_GOAL OF THE EXERCISE_:
Please set down only the lines from the one containing "p.Ala101Asn and p.Pro103Ile" through the end of the entries below, exactly, minus any pictures.

_EXERCISE DATA_:

■ ■ ■ ■ ■

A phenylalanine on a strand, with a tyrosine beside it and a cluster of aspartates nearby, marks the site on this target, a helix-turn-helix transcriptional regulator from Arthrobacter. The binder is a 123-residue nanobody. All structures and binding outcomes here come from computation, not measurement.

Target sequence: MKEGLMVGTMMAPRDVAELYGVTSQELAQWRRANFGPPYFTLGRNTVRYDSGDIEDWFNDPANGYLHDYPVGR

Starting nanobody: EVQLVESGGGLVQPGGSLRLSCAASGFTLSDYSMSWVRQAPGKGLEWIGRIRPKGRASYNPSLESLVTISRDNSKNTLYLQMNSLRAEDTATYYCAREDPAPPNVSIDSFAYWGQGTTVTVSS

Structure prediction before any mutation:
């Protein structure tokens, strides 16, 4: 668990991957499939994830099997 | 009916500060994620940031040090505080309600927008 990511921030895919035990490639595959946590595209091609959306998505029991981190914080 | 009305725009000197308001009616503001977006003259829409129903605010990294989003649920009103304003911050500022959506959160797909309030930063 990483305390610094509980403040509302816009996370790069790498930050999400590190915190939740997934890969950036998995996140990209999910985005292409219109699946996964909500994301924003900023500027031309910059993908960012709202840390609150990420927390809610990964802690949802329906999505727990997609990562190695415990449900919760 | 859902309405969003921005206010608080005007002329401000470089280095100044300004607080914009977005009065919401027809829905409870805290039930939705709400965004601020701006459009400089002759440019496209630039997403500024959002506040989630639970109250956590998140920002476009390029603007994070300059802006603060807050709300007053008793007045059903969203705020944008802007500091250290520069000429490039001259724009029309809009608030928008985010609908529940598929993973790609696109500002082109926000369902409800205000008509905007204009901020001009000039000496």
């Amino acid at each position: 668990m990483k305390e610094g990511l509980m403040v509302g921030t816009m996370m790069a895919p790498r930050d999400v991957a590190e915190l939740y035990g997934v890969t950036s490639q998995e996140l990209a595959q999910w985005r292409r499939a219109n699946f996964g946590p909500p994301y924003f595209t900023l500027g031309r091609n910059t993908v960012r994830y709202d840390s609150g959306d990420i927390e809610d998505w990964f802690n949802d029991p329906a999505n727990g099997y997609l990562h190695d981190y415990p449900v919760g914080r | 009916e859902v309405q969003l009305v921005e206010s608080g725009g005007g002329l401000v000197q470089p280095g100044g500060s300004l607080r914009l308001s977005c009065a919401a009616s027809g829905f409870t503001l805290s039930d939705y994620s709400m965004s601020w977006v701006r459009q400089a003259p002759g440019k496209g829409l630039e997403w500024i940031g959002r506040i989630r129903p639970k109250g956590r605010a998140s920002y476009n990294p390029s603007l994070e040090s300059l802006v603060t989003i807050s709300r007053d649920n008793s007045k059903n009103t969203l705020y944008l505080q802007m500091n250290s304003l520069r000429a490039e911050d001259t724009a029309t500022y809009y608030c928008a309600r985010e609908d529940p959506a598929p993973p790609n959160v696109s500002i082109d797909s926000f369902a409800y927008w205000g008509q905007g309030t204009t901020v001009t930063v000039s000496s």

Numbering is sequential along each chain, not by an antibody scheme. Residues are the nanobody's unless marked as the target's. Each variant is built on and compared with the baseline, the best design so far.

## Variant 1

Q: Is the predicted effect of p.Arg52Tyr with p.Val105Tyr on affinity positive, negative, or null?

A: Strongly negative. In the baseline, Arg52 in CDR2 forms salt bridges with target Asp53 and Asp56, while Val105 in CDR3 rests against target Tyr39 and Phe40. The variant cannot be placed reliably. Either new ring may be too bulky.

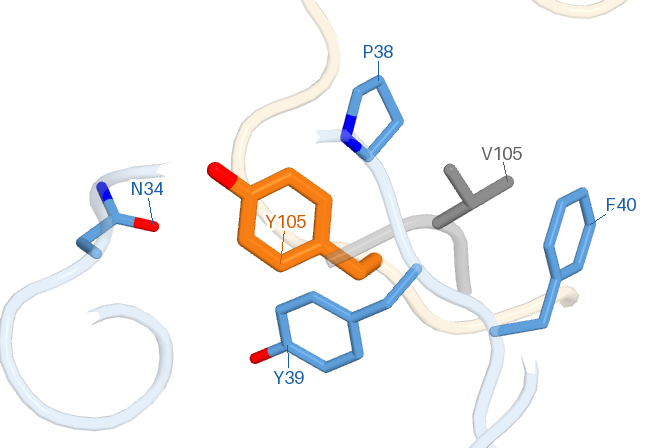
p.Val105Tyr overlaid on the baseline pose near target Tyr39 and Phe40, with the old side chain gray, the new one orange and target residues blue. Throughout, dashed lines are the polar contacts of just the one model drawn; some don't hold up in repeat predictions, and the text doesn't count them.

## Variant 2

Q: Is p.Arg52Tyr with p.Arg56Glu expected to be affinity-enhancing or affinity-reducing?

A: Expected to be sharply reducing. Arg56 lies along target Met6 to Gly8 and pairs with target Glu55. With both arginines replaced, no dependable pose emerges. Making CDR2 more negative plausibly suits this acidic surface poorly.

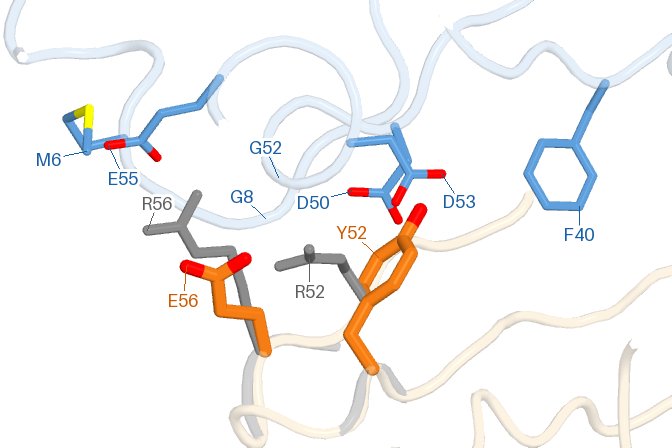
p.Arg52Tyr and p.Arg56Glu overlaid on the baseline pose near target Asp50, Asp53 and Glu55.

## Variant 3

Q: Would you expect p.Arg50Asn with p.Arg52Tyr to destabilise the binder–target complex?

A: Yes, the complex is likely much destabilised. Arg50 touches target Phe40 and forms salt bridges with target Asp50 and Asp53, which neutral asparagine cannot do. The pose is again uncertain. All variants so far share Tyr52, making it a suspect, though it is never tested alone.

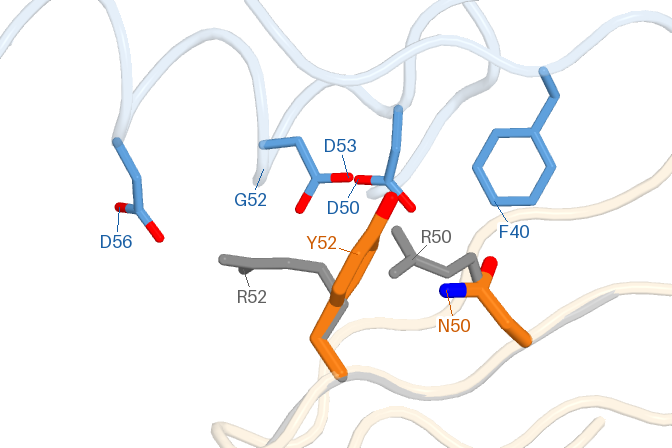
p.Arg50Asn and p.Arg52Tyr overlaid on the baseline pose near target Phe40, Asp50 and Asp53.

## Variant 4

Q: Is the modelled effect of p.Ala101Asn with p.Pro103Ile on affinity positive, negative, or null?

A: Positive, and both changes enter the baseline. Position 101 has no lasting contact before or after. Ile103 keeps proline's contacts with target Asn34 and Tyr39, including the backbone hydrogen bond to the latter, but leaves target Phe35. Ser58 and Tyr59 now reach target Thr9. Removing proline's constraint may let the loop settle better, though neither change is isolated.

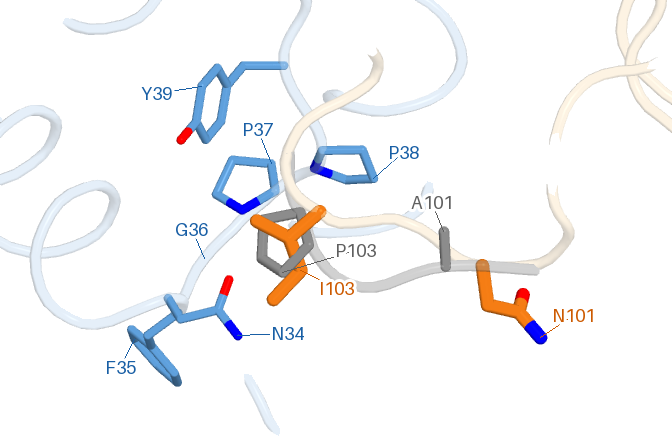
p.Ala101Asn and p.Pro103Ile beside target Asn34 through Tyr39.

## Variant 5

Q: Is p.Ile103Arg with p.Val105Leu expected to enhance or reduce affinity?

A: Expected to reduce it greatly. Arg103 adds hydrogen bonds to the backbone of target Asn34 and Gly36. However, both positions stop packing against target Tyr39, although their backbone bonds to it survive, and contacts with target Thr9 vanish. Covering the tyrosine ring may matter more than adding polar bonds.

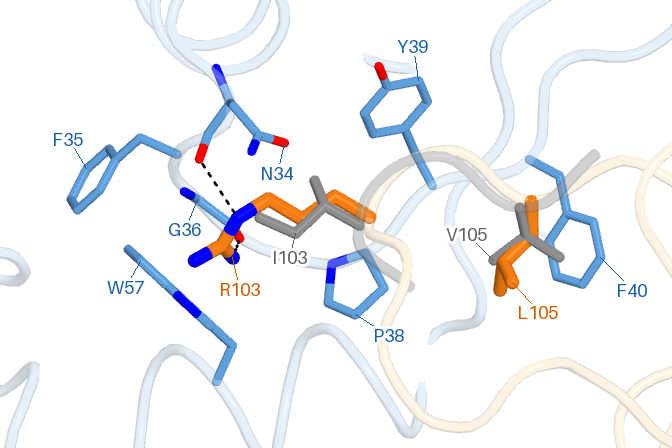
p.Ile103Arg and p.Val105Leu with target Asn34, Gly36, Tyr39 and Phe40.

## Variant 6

■ ■ ■ ■ ■

_TASK RESULT_:
p.Ala101Asn and p.Pro103Ile beside target Asn34 through Tyr39.

## Variant 5

Q: Is p.Ile103Arg with p.Val105Leu expected to enhance or reduce affinity?

A: Expected to reduce it greatly. Arg103 adds hydrogen bonds to the backbone of target Asn34 and Gly36. However, both positions stop packing against target Tyr39, although their backbone bonds to it survive, and contacts with target Thr9 vanish. Covering the tyrosine ring may matter more than adding polar bonds.

p.Ile103Arg and p.Val105Leu with target Asn34, Gly36, Tyr39 and Phe40.

## Variant 6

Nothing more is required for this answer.